I pick up the Washington Post Express on my commute most mornings, and yesterday, among the numerous things that I totally have to check out (FOLKLIFE IS DOING R&B AND THE DIXIE CUPS WILL BE THERE, oh Internet don’t even get me started on girl groups I can’t even), there was this piece about “For All The World To See”, an exhibit about the narrative of the civil rights movement as told in everyday objects, currently at the National Museum of American History. Which, first of all, I totally have to check out. But second of all, I had a bit of a chuckle at the vaguely startled tone of the article. Everyday objects? In a historical collection? Interrobang?!?!?

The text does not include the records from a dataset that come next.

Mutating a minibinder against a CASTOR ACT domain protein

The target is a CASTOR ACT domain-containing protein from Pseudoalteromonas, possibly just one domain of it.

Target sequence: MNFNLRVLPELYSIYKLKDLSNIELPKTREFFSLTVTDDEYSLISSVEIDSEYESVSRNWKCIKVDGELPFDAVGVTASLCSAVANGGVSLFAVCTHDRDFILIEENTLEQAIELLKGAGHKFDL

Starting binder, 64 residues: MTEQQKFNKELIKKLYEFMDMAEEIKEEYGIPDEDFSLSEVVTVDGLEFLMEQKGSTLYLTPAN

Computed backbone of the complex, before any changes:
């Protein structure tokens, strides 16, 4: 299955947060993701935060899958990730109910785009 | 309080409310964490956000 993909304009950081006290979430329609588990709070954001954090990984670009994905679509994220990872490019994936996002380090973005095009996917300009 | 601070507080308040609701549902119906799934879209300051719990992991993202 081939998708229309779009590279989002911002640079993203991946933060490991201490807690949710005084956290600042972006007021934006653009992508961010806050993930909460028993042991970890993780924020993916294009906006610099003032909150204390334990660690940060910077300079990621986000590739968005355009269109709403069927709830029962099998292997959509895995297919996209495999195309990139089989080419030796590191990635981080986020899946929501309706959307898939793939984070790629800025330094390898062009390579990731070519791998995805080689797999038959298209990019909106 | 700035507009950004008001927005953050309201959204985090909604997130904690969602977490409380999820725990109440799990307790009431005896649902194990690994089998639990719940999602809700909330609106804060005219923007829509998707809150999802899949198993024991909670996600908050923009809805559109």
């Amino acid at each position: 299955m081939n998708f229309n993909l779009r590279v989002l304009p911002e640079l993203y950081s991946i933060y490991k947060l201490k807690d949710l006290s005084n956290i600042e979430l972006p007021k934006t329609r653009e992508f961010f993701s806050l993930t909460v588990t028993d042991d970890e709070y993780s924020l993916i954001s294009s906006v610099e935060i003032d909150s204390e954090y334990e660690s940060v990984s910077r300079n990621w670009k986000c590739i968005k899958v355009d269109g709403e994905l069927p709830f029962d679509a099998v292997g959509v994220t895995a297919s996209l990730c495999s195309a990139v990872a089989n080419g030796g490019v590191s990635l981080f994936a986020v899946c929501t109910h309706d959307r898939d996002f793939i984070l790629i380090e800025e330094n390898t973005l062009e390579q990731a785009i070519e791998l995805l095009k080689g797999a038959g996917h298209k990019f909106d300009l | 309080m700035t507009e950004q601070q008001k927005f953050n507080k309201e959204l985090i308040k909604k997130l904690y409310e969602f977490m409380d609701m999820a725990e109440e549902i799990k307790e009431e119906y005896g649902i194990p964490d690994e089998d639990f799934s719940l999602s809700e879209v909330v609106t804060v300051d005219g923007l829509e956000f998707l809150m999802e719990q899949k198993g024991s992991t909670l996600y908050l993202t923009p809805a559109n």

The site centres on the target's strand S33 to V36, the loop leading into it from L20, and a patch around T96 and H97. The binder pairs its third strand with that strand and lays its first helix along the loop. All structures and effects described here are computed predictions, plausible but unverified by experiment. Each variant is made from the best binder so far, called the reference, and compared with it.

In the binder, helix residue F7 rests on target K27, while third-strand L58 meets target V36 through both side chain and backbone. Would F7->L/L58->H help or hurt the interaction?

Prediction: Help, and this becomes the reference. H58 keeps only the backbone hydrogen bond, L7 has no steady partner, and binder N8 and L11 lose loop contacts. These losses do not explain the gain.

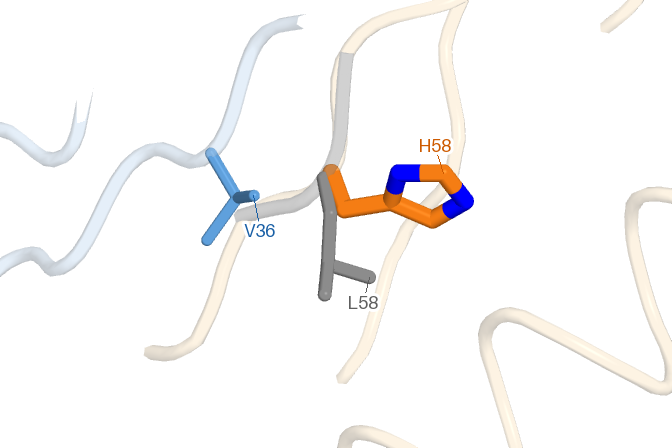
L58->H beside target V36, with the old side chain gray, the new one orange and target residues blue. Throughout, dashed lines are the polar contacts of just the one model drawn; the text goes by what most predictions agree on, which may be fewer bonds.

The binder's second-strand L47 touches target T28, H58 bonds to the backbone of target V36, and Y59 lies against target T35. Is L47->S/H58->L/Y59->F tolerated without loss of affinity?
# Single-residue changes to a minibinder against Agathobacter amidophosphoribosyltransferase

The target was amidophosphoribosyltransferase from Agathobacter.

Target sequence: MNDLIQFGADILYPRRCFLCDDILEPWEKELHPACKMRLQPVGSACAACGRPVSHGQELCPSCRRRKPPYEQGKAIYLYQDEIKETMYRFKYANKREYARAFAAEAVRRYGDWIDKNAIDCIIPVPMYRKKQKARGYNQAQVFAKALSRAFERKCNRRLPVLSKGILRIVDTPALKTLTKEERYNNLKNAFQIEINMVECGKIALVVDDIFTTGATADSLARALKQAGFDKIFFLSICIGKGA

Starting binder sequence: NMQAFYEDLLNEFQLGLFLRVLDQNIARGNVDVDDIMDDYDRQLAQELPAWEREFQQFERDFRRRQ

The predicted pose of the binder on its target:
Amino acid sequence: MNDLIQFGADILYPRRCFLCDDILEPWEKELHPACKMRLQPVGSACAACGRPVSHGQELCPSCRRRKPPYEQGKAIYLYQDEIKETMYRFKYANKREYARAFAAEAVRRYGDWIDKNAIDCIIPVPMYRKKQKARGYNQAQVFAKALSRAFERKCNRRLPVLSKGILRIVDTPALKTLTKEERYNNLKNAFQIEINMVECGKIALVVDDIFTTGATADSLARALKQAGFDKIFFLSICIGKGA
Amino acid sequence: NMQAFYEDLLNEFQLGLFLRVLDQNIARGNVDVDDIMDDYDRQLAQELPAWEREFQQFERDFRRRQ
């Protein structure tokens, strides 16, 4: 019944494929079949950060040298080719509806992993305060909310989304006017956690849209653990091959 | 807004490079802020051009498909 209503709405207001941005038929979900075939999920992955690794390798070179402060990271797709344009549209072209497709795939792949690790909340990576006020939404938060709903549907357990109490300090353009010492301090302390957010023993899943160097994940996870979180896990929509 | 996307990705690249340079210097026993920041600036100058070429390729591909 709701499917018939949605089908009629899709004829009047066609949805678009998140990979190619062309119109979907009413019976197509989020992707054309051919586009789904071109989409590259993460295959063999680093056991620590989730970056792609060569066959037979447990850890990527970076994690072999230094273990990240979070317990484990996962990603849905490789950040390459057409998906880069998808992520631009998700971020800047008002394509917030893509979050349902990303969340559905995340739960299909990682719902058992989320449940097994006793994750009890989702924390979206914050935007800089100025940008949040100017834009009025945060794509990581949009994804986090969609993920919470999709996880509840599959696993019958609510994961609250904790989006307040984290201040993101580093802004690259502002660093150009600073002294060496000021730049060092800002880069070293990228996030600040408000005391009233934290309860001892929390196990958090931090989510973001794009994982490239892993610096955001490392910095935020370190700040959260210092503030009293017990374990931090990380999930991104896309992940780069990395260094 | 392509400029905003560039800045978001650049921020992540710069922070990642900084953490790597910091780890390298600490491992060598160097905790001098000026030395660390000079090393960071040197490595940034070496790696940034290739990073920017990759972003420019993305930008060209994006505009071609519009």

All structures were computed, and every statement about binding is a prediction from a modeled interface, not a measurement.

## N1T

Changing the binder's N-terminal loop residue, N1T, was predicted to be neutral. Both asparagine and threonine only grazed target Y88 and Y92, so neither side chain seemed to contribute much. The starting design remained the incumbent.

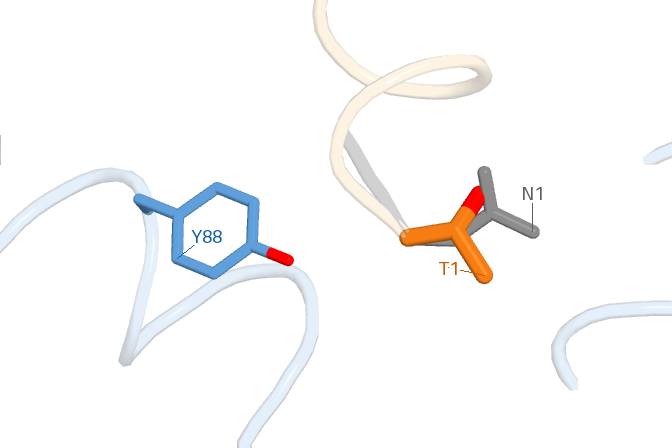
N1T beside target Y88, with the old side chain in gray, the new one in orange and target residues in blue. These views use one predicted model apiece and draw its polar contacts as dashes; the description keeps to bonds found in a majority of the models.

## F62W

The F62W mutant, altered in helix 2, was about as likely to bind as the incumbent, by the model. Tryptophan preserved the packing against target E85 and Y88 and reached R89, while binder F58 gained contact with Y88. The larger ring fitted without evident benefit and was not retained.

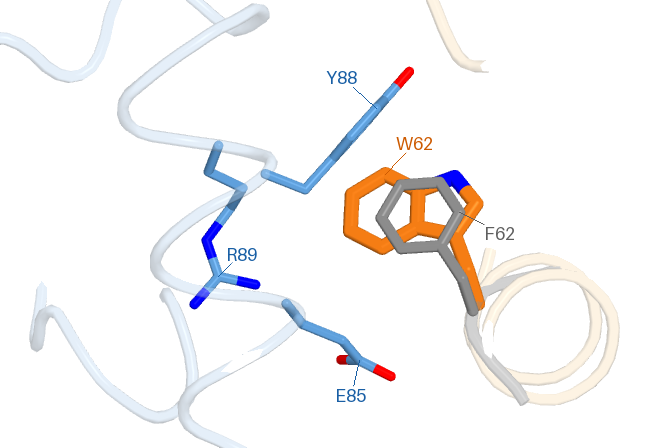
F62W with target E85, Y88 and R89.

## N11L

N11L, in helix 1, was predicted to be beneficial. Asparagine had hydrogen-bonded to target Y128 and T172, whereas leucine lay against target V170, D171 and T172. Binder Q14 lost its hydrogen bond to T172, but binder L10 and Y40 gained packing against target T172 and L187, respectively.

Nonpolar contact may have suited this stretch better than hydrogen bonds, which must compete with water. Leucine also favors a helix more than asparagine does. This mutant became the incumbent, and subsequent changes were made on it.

Dude, that’s what history is. That’s why, for all the jokes that got made when the Library of Congress announced it was going to start archiving tweets, it’s important that they’re doing it: because history is the little things. Museums might put the shinies on display, but the tiny fraction of their catalogues that you see are joined, behind the scenes, by the less-pretty things that will tell you a lot more about the realities of everyday life.

In conclusion, for all you historians from the future, the contents of my desk are as follows: tea, chocolate from the UK, a broken rubber band, a post-it containing the details of an appointment with my therapist, my keys, a couple of Kate Beaton cartoons, a pair of scissors, and some packing tape. And binder clips. Lots of binder clips.

(Actually, now I’m going into Material History mode and I am getting ready to tell you all what impressions I, a historian, might draw from those things, but that’s an entry for another time.)